▸ **Extracted information**

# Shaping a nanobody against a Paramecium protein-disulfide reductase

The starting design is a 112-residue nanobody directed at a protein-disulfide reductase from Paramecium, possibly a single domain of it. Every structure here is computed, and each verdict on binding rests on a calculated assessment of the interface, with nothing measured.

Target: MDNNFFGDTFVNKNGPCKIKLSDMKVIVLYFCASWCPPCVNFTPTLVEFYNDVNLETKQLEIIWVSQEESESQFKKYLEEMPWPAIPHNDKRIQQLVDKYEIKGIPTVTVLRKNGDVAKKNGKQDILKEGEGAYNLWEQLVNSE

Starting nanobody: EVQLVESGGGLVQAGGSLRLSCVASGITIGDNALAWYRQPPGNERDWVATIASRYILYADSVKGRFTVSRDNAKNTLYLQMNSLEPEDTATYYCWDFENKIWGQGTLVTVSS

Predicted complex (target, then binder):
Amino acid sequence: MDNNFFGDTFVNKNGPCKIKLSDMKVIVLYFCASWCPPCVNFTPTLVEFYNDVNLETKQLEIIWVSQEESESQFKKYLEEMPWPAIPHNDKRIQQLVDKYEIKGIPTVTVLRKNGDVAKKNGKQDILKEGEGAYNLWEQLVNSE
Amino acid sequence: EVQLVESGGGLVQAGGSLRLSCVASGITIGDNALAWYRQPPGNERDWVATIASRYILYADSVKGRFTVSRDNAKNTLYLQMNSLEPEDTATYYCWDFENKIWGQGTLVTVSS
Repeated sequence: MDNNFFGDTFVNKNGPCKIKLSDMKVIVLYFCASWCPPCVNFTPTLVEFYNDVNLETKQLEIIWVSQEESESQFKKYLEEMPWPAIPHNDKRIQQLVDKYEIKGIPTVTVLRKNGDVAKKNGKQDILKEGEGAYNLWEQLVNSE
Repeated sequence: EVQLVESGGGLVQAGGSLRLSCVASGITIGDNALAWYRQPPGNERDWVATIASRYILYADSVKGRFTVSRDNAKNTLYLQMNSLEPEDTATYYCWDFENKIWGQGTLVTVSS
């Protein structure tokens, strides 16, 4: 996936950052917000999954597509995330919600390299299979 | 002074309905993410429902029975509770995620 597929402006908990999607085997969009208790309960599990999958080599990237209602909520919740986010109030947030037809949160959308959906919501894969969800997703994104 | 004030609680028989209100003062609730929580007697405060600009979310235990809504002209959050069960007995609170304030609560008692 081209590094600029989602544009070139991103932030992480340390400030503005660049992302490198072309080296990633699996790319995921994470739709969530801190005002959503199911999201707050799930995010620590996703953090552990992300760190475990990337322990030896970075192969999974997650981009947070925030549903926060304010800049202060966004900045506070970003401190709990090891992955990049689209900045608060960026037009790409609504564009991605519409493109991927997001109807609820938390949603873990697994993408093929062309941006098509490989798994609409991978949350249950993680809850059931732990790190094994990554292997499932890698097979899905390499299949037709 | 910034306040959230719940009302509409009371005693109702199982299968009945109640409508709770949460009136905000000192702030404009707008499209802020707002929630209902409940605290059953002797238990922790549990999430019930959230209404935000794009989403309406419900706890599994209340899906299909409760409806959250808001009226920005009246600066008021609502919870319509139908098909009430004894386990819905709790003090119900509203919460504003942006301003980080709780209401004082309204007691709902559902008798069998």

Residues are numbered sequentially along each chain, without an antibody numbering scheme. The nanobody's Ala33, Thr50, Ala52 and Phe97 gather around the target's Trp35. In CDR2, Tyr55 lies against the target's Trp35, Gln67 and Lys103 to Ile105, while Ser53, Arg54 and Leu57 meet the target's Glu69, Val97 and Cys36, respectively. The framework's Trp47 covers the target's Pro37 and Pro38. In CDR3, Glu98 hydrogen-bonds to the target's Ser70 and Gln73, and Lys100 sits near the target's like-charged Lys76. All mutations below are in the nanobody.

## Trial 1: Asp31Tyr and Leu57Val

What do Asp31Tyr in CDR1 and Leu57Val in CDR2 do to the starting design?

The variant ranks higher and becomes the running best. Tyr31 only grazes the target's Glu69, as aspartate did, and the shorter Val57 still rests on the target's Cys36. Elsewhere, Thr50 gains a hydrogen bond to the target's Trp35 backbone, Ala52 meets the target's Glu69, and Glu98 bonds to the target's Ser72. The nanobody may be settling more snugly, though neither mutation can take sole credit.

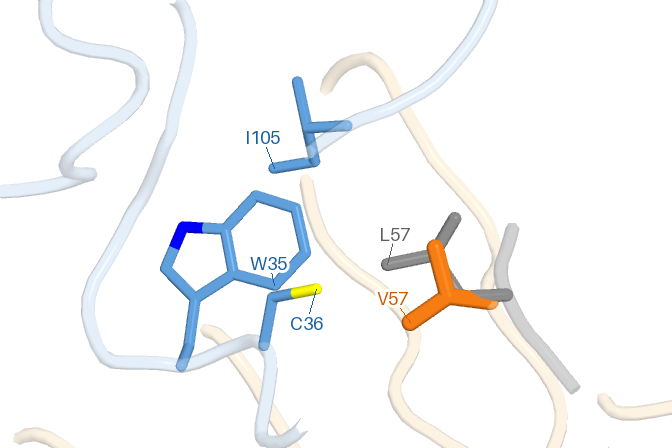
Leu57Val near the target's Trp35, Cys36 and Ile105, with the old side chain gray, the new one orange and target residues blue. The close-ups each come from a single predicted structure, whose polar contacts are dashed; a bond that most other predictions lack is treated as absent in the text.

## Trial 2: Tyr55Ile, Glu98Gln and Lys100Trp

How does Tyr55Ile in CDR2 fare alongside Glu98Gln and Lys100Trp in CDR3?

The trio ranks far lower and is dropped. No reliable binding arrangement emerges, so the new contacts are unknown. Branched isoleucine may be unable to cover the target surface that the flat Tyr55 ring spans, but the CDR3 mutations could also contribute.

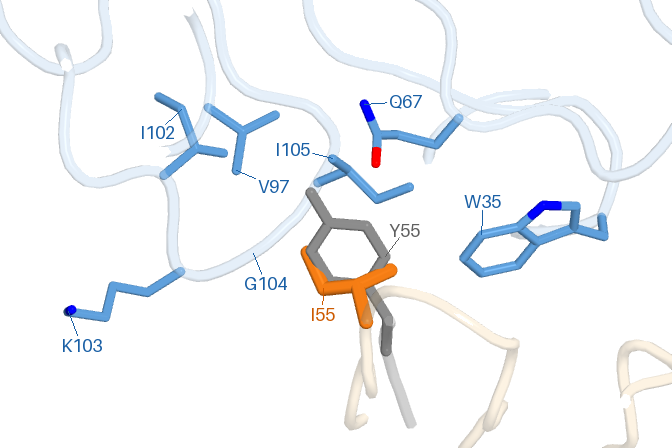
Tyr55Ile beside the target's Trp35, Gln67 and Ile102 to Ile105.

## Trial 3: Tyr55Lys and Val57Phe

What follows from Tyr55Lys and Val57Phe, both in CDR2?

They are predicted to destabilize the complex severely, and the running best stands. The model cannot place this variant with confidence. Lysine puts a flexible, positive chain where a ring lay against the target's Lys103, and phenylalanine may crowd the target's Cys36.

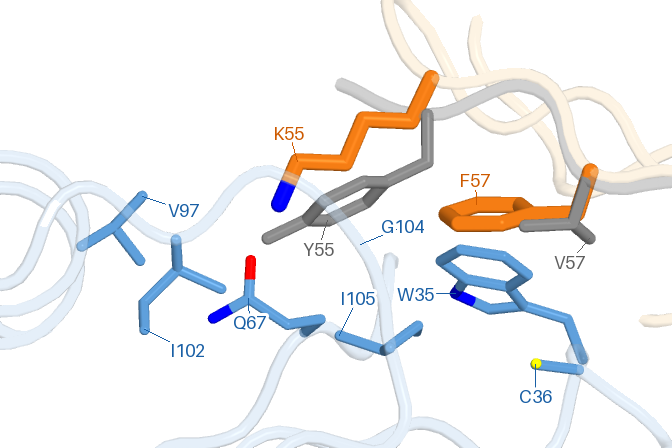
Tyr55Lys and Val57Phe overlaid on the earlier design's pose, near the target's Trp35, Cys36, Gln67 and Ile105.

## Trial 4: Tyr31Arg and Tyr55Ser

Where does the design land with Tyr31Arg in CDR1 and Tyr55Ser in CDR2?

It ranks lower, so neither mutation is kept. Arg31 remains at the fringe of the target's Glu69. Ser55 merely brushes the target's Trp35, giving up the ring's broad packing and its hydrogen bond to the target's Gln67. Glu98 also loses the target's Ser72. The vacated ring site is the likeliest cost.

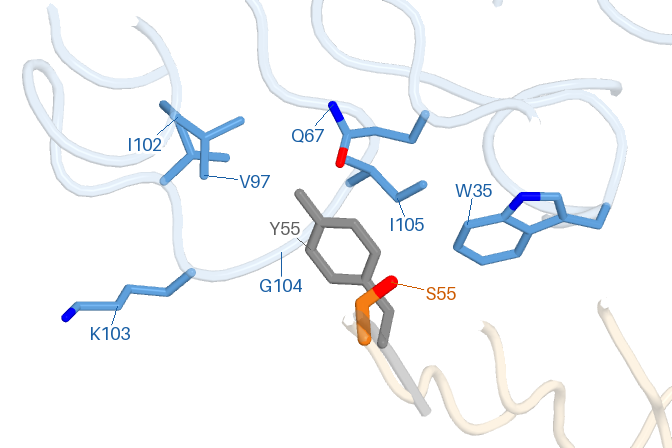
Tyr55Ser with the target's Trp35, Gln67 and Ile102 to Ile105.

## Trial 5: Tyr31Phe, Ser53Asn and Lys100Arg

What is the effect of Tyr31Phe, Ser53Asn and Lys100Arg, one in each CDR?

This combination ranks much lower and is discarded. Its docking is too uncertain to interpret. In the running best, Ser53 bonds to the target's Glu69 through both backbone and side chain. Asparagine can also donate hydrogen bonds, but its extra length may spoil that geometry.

▸ **Task**
Each line above with the word "EVQLVESGGGLVQAGGSLRLSCVASGITIGDNALAWYRQPPGNERDWVATIASRYILYADSVKGRFTVSRDNAKNTLYLQMNSLEPEDTATYYCWDFENKIWGQGTLVTVSS" needs to be copied.

▸ **Task response**
Starting nanobody: EVQLVESGGGLVQAGGSLRLSCVASGITIGDNALAWYRQPPGNERDWVATIASRYILYADSVKGRFTVSRDNAKNTLYLQMNSLEPEDTATYYCWDFENKIWGQGTLVTVSS
Amino acid sequence: EVQLVESGGGLVQAGGSLRLSCVASGITIGDNALAWYRQPPGNERDWVATIASRYILYADSVKGRFTVSRDNAKNTLYLQMNSLEPEDTATYYCWDFENKIWGQGTLVTVSS
Repeated sequence: EVQLVESGGGLVQAGGSLRLSCVASGITIGDNALAWYRQPPGNERDWVATIASRYILYADSVKGRFTVSRDNAKNTLYLQMNSLEPEDTATYYCWDFENKIWGQGTLVTVSS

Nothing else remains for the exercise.